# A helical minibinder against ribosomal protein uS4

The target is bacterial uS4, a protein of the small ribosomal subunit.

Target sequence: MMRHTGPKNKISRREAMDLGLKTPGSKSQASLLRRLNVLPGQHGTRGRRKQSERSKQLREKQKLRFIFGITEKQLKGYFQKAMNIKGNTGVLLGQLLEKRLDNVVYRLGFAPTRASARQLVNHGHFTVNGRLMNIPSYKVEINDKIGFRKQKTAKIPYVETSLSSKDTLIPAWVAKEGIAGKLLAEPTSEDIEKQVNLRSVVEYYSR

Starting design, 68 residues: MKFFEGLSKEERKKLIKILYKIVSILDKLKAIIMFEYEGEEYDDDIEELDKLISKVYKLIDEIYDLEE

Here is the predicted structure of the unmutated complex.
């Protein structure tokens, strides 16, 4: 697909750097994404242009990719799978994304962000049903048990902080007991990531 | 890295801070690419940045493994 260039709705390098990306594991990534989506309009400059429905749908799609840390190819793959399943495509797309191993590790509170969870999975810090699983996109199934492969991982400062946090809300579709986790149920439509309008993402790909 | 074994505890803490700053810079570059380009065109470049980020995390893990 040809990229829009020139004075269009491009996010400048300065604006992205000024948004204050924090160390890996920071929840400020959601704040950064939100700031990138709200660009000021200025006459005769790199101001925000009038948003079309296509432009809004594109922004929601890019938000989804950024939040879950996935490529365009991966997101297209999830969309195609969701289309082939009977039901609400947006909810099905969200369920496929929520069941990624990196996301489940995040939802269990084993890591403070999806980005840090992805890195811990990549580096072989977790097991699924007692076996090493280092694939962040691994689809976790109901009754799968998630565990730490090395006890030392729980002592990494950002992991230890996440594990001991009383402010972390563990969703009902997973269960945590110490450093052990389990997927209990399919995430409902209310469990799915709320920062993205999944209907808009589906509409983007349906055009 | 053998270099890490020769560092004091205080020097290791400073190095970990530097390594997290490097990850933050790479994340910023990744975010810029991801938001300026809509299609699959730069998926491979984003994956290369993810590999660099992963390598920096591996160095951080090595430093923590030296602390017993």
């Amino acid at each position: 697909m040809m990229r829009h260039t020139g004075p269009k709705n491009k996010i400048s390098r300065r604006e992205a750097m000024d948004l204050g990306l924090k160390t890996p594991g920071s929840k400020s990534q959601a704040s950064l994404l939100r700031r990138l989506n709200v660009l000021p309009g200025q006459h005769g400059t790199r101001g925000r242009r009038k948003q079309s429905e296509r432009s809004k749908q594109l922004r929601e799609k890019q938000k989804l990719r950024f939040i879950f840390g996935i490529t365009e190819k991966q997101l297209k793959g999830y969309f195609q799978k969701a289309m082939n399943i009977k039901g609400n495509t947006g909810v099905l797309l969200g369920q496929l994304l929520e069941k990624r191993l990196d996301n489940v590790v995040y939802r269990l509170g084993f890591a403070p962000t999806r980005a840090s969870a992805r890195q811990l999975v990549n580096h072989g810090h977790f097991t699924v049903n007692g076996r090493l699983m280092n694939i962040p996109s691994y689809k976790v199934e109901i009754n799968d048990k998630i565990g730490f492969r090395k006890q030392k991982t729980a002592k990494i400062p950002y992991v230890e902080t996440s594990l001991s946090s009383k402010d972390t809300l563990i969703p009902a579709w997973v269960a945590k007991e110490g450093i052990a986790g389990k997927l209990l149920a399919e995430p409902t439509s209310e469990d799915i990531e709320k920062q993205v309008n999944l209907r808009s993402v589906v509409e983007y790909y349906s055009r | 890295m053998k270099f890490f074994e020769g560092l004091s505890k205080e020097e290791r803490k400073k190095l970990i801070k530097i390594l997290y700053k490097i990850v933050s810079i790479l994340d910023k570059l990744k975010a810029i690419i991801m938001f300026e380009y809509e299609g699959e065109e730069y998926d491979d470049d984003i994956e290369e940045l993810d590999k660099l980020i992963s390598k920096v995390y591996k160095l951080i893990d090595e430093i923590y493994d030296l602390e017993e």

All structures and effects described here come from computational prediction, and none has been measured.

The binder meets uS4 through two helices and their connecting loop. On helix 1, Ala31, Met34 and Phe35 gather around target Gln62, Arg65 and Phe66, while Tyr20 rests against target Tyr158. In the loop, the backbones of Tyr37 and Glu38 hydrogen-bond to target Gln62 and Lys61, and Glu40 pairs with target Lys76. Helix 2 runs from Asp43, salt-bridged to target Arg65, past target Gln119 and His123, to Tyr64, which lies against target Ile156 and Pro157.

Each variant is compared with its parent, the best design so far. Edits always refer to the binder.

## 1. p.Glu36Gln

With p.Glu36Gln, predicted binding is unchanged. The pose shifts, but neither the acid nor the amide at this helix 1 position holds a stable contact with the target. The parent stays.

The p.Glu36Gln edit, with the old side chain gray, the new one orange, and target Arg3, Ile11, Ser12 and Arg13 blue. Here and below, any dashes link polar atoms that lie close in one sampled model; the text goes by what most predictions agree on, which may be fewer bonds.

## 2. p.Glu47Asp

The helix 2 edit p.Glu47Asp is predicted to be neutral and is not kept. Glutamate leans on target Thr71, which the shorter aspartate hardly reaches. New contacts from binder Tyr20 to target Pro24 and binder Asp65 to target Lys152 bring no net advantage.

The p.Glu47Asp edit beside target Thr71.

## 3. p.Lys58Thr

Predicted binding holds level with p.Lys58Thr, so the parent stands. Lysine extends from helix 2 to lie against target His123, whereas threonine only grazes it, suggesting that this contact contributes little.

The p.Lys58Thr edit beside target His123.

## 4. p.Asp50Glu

### Your goal
Repeat each line, unchanged, from the line that contains "Predicted binding holds" to the end of the listing above.

### Result of the exercise
Predicted binding holds level with p.Lys58Thr, so the parent stands. Lysine extends from helix 2 to lie against target His123, whereas threonine only grazes it, suggesting that this contact contributes little.

The p.Lys58Thr edit beside target His123.

## 4. p.Asp50Glu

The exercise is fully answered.